O programa foi contemplado em 2021 com fomento da Fundação de Amparo à Pesquisa do Estado de Goiás (FAPEG) no valor de R$ 290 mil. Parte da verba foi utilizada na aquisição de equipamentos e insumos para o Laboratório de Reabilitação Pulmonar da instituição. A UniEVANGÉLICA assumiu como contrapartida deste projeto o investimento na disponibilização e organização da estrutura a ser destinada às atividades do Programa de Reabilitação Pulmonar.

Trata-se de um espaço exclusivo para atendimento ao programa, composto por sala de espera, consultório completo para avaliação clínica, espaço para realização das atividades de treinamento e instalações sanitárias, oxigenioterapia de suporte e equipamentos de proteção individual (EPI’s) para pacientes e profissionais. Também foram disponibilizados vários computadores desktop e laptops para acompanhamento de atividades ao ar livre, impressoras e materiais de suporte como papeis e cartuchos para impressão das fichas de avaliação e acompanhamento das atividades. 

Ainda como contrapartida da Instituição está o envolvimento de vários profissionais de saúde, tais como médicos, fisioterapeutas, enfermeiros, psicólogos, nutricionistas e profissionais de Educação Física, que dedicarão uma carga horaria semanal junto ao Programa. "Este importante laboratório da UniEVANGÉLICA foi um ponto de suporte para o tratamento de sequelas pulmonares decorrentes da COVID-19. É um local onde a população permanece sendo atendida, de forma gratuita, sempre com regulação da Secretaria de Saúde local", destaca ainda Luís Vicente.

Pesquisa

O professor doutor Sandro Dutra e Silva, pró-reitor de pós-graduação, pesquisa, extensão e ação comunitária da UniEVANGÉLICA, expressou seu contentamento com a conquista: "a Universidade Evangélica de Goiás tem hoje uma política de pesquisa e inovação, que busca consolidar e fortalecer no âmbito acadêmico as investigações científicas que tenham uma adesão com a identidade e missão institucional. O programa de iniciação científica existe mais de 20 anos, ou seja, antes da criação da universidade".

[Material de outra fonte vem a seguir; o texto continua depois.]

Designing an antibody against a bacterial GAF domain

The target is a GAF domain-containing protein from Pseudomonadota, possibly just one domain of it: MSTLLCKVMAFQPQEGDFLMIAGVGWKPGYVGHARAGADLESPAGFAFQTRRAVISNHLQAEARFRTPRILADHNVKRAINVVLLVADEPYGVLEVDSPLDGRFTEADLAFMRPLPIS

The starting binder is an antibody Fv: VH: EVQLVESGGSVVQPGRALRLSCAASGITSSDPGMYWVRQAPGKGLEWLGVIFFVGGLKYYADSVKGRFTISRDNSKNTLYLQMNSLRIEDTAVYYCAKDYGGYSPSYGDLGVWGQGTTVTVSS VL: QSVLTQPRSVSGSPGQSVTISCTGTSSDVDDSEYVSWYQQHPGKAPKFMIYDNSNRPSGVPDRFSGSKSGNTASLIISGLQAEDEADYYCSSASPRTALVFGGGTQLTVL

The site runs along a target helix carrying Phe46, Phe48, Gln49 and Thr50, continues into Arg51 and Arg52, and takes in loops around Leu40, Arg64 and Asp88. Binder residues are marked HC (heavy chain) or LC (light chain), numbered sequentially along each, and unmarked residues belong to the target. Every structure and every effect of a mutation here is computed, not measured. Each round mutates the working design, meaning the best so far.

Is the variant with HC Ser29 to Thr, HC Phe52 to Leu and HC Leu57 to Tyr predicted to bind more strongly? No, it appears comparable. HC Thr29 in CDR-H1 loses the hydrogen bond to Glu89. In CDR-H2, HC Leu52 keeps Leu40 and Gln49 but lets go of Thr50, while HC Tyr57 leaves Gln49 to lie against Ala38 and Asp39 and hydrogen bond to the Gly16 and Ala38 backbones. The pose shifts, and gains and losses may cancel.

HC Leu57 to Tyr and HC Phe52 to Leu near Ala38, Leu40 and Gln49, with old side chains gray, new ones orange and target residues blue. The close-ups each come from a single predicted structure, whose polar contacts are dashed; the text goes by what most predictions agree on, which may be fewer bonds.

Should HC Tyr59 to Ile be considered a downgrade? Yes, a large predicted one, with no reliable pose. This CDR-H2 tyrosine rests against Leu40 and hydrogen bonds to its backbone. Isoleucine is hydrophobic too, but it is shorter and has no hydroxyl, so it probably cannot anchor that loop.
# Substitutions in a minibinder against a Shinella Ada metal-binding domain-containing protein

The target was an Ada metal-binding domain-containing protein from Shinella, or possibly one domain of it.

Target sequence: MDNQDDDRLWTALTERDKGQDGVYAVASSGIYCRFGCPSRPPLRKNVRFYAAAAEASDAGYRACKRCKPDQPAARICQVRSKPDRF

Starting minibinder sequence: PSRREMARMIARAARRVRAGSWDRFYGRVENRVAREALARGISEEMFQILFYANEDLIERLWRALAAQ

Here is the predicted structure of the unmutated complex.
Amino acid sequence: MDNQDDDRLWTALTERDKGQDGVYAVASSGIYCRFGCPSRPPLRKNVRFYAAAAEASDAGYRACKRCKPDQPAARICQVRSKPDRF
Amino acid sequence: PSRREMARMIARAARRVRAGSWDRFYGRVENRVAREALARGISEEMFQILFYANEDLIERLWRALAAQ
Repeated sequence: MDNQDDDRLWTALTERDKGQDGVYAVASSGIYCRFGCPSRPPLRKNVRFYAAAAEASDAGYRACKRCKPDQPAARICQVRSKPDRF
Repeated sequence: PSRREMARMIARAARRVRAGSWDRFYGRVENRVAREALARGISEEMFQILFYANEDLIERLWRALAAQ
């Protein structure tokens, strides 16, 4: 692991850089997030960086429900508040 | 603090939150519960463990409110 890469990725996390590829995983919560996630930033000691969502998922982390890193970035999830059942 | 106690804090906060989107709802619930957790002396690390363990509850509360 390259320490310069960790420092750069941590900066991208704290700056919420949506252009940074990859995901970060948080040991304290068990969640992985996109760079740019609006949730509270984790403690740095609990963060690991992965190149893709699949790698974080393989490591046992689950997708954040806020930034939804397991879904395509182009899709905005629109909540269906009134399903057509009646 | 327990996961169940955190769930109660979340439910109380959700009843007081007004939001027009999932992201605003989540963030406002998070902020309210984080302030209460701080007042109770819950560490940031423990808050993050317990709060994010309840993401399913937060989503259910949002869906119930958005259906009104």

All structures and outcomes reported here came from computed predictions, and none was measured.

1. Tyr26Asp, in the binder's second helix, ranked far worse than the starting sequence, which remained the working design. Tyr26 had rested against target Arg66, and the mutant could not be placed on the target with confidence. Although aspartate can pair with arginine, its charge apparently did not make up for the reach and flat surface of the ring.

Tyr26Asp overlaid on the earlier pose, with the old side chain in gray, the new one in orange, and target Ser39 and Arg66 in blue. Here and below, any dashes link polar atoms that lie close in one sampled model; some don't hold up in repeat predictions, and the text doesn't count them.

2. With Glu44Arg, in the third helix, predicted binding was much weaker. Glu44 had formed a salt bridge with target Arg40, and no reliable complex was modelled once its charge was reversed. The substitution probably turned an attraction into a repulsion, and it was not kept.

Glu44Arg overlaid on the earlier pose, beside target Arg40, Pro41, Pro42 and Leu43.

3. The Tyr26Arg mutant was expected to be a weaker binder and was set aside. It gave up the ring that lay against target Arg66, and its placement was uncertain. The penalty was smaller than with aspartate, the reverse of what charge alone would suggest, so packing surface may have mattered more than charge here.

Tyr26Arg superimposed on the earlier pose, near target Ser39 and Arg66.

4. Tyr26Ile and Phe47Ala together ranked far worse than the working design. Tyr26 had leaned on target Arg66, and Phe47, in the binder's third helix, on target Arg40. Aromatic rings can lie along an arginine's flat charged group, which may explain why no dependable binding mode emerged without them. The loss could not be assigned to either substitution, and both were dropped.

"Na verdade ele foi fundamental para a transformação em universidade, associado aos programas de mestrado e doutorado atualmente em funcionamento. A visão da Reitoria e da Mantenedora é que a pesquisa institucional tem o compromisso com a produção do conhecimento que gere envolvimento e transformação social. E esse reconhecimento internacional reflete esse engajamento de docentes e discentes na produção científica qualificada e socialmente relevante", acrescenta Sandro Dutra.

Outros projetos

Já o trabalho de cultura de células, do projeto “Otimização na re-endotelização de pulmões descelularizados”, foi selecionado por meio de um chamamento público entre a Fundação de Amparo à Pesquisa do Estado de São Paulo (Fapesp) e a Fapeg com o objetivo de estreitar a colaboração em pesquisa entre os dois estados e contribuir para o avanço no conhecimento científico e tecnológico nos estados de Goiás e São Paulo e no Brasil.

Para os pesquisadores do projeto em cooperação bilateral, que conta com um coordenador em Goiás, professor Luís Vicente (UniEVANGÉLICA) e um em São Paulo, Maria Angélica Miglino (USP), a incapacidade de re-endotelizar eficientemente a vasculatura pulmonar com um endotélio funcional parece ser a principal causa de insucesso dos transplantes pulmonares com pulmões recelularizados até o momento. O projeto ainda está em andamento e a expectativa é obter resultados que permitam compreender melhor os mecanismos biofísicos básicos que participam na regeneração pulmonar utilizando um biorreator.

Os resultados obtidos irão fornecer o conhecimento científico básico e poderá contribuir, em médio prazo, para o desenvolvimento e aperfeiçoamento de novas ferramentas terapêuticas na medicina respiratória. O projeto também vai ajudar a aprimorar o conhecimento sobre as tecnologias específicas envolvidas em biorreatores para a medicina regenerativa.

O terceiro trabalho da UniEVANGÉLICA premiado foi o de “Avaliação clínico-patológica de modelo experimental de injúria pulmonar induzida pela inalação de glifosato”. Este é um projeto de pesquisa que vem sendo desenvolvido no Laboratório de Fisiologia Cardiorrespiratória Experimental da UniEVANGÉLICA, onde estão sendo analisados os efeitos da inalação de diferentes concentrações de glifosato para verificar os danos no organismo.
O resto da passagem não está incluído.